The Cross for Courage and Fidelity (Dutch: Kruis voor Moed en Trouw) is a military award that was established by Queen Emma of the Netherlands by Royal Decree on 7 March 1898. The cross replaced the old Medal for Courage and Fidelity, which had limited prestige and status according to the Netherlands government. The cross is the second highest award of the Kingdom of the Netherlands, preceded only by the Military William Order. The cross was awarded to (and is still worn by) natives of the Netherlands East Indies that showed exceptional display of bravery and fidelity.

The cross has a resemblance to the Military William Order and is worn with the same ribbon as that order. The shape of the cross itself is somewhat different in the sense that the cross and crown are made of non-enamelled silver. On the cross of the Military William Order a gold spark rod is shown in the middle. However, on the cross for Courage and Fidelity, a heraldic Dutch Lion is shown. Between the arms of this cross two klewangs are added. The text on the cross has the description "VOOR MOED EN TROUW" (for Courage and Fidelity) and at the back "Daden van Moed en Trouw in Nederlands-Indië door inlanders betoond" (Deeds of Courage and Fidelity in the Netherlands East Indies by natives awarded). Between the crown and cross is a spark rod, a distinguishing mark of the Order of the Golden Fleece or the Military William Order.
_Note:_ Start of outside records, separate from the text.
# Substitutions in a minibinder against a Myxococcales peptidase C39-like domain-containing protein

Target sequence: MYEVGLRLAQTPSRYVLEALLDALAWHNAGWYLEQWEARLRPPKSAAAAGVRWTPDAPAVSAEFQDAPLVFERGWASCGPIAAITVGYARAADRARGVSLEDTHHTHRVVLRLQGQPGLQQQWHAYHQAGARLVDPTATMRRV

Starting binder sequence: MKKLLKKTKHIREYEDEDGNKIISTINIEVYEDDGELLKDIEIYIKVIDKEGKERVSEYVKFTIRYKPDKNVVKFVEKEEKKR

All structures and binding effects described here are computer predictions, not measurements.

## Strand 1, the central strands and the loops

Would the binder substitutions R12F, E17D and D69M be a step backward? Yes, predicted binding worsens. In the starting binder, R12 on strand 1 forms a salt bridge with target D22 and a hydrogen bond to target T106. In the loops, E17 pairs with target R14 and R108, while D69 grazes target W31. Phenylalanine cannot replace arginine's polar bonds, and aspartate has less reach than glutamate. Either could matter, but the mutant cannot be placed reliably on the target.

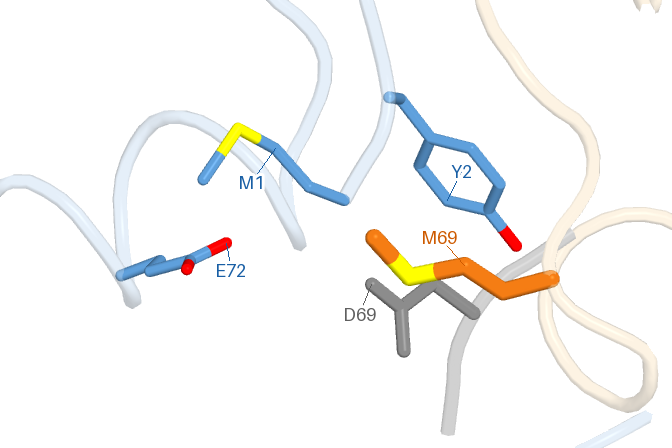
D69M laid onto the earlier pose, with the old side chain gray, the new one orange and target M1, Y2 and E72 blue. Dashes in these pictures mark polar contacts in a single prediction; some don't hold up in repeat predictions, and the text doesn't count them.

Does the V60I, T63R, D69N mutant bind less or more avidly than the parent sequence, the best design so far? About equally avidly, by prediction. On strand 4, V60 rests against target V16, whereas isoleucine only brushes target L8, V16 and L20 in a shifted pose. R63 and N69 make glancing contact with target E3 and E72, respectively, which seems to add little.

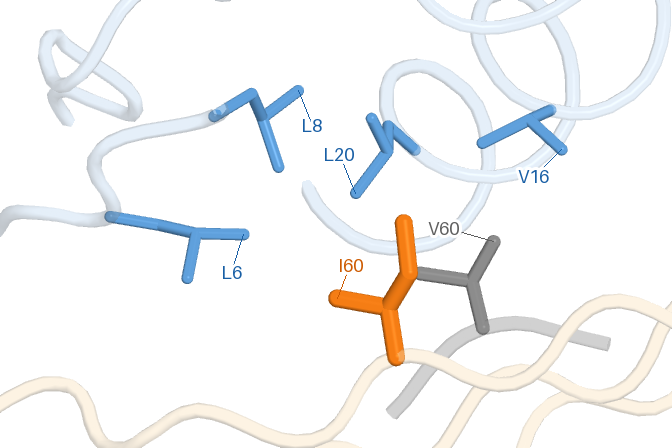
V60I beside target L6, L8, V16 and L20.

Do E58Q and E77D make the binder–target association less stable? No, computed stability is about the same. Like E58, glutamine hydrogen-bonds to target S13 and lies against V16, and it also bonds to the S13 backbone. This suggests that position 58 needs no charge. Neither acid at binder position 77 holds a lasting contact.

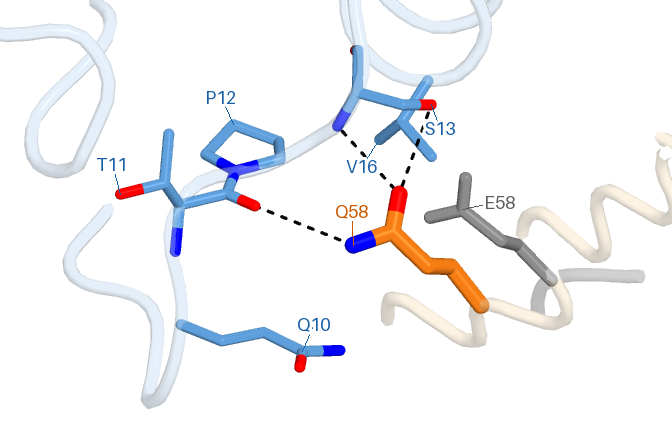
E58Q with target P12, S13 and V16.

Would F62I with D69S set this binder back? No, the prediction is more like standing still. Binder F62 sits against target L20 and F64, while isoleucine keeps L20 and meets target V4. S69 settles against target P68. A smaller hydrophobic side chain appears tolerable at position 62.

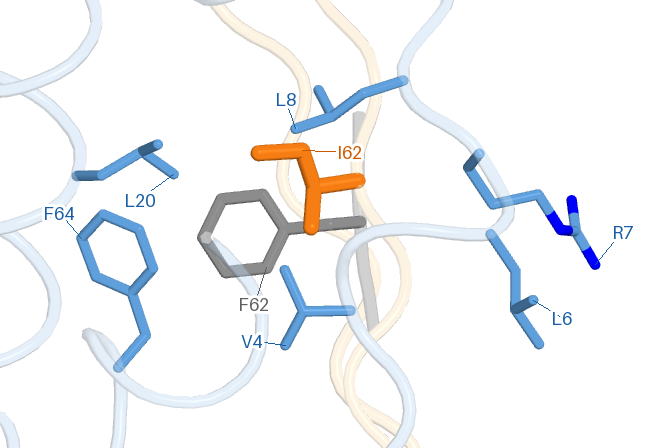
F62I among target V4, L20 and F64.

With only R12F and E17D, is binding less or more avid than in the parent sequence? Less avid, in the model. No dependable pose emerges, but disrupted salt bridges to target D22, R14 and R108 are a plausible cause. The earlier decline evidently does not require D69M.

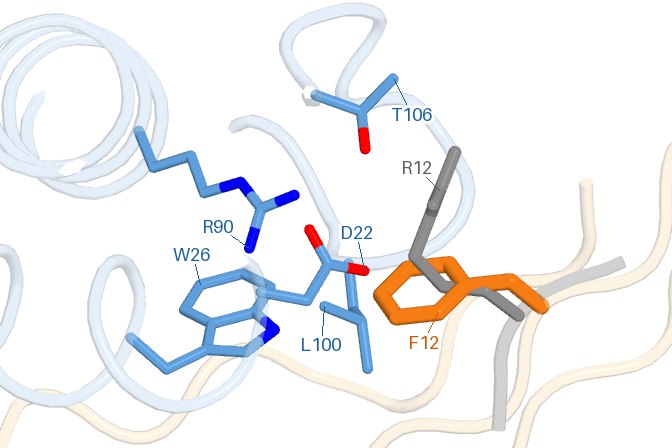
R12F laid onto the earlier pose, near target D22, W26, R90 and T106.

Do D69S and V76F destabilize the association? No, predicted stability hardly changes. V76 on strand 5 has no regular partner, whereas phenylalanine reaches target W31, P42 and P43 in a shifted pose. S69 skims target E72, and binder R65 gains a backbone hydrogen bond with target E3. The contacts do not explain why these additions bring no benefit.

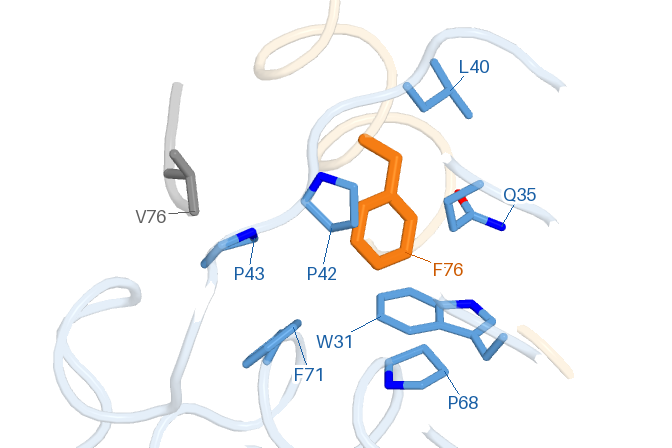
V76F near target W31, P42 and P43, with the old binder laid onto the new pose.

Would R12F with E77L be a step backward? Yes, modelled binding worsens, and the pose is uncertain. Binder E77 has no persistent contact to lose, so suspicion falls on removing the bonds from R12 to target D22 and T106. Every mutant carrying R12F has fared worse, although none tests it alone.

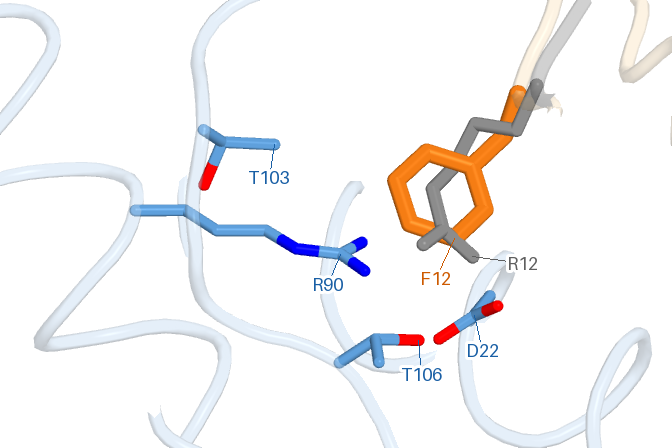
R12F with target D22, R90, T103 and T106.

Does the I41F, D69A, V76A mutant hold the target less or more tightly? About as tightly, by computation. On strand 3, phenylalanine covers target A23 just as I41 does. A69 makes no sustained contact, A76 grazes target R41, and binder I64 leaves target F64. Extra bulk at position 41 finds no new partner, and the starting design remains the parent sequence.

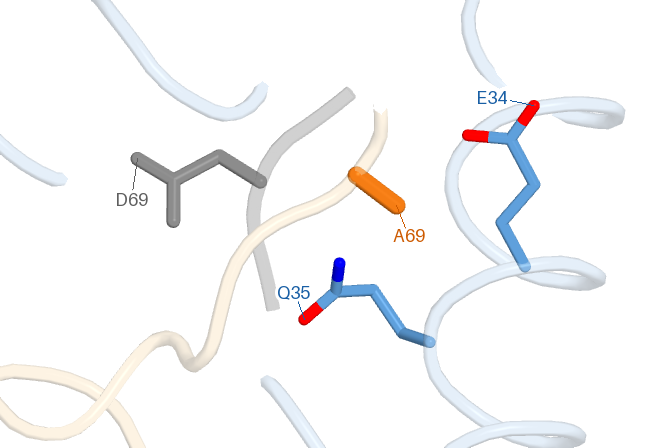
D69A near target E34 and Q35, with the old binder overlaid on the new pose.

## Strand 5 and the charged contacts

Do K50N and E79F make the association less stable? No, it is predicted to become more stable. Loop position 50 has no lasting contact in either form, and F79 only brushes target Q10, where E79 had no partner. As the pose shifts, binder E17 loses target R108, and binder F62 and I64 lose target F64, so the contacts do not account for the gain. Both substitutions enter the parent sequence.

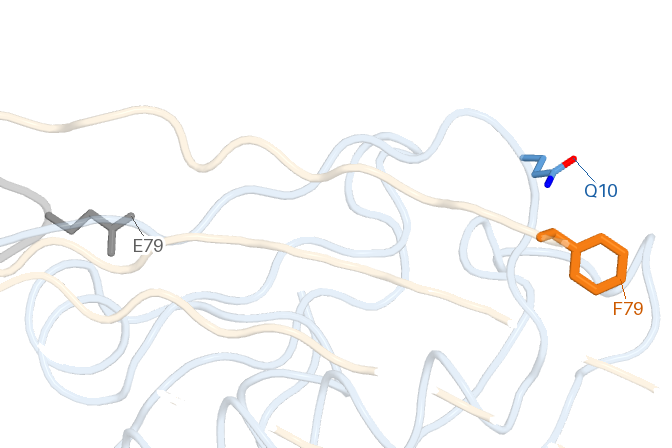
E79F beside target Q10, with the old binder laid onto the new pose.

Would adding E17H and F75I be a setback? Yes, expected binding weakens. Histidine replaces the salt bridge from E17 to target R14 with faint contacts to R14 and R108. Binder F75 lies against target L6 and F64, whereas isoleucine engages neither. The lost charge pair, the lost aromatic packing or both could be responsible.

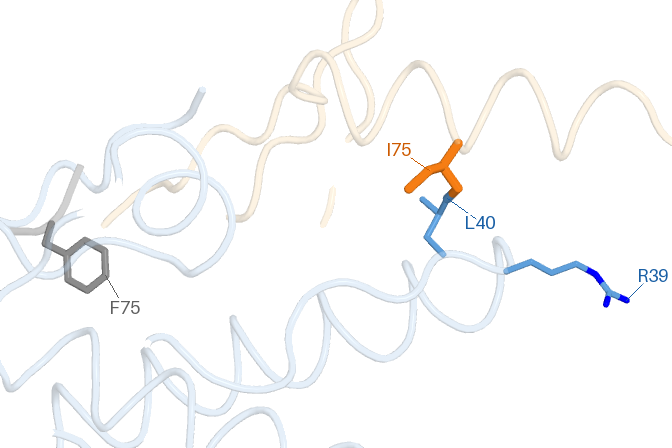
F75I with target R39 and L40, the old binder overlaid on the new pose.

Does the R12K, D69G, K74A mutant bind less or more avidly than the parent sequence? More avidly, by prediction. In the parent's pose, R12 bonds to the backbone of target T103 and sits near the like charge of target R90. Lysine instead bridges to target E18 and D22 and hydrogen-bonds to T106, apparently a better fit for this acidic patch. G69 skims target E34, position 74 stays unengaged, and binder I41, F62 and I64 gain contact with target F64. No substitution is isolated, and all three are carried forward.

The Governor-General of the Netherlands East Indies was authorized to award the cross. A total of 262 bronze and 13 silver crosses have been awarded, most of them in 1925. The last cross was awarded in 1927; after that natives and native soldiers of the Royal Dutch East Indies Army were also eligible to receive the Military William Order.

Those recipients who lost the cross during the Japanese occupation of the Dutch East Indies could receive a new cross but without an emblazoned crown.

==Criticism==
The cross, nicknamed the "Military William Order for natives", has been regarded by many as discriminatory to the natives in the Netherlands East Indies.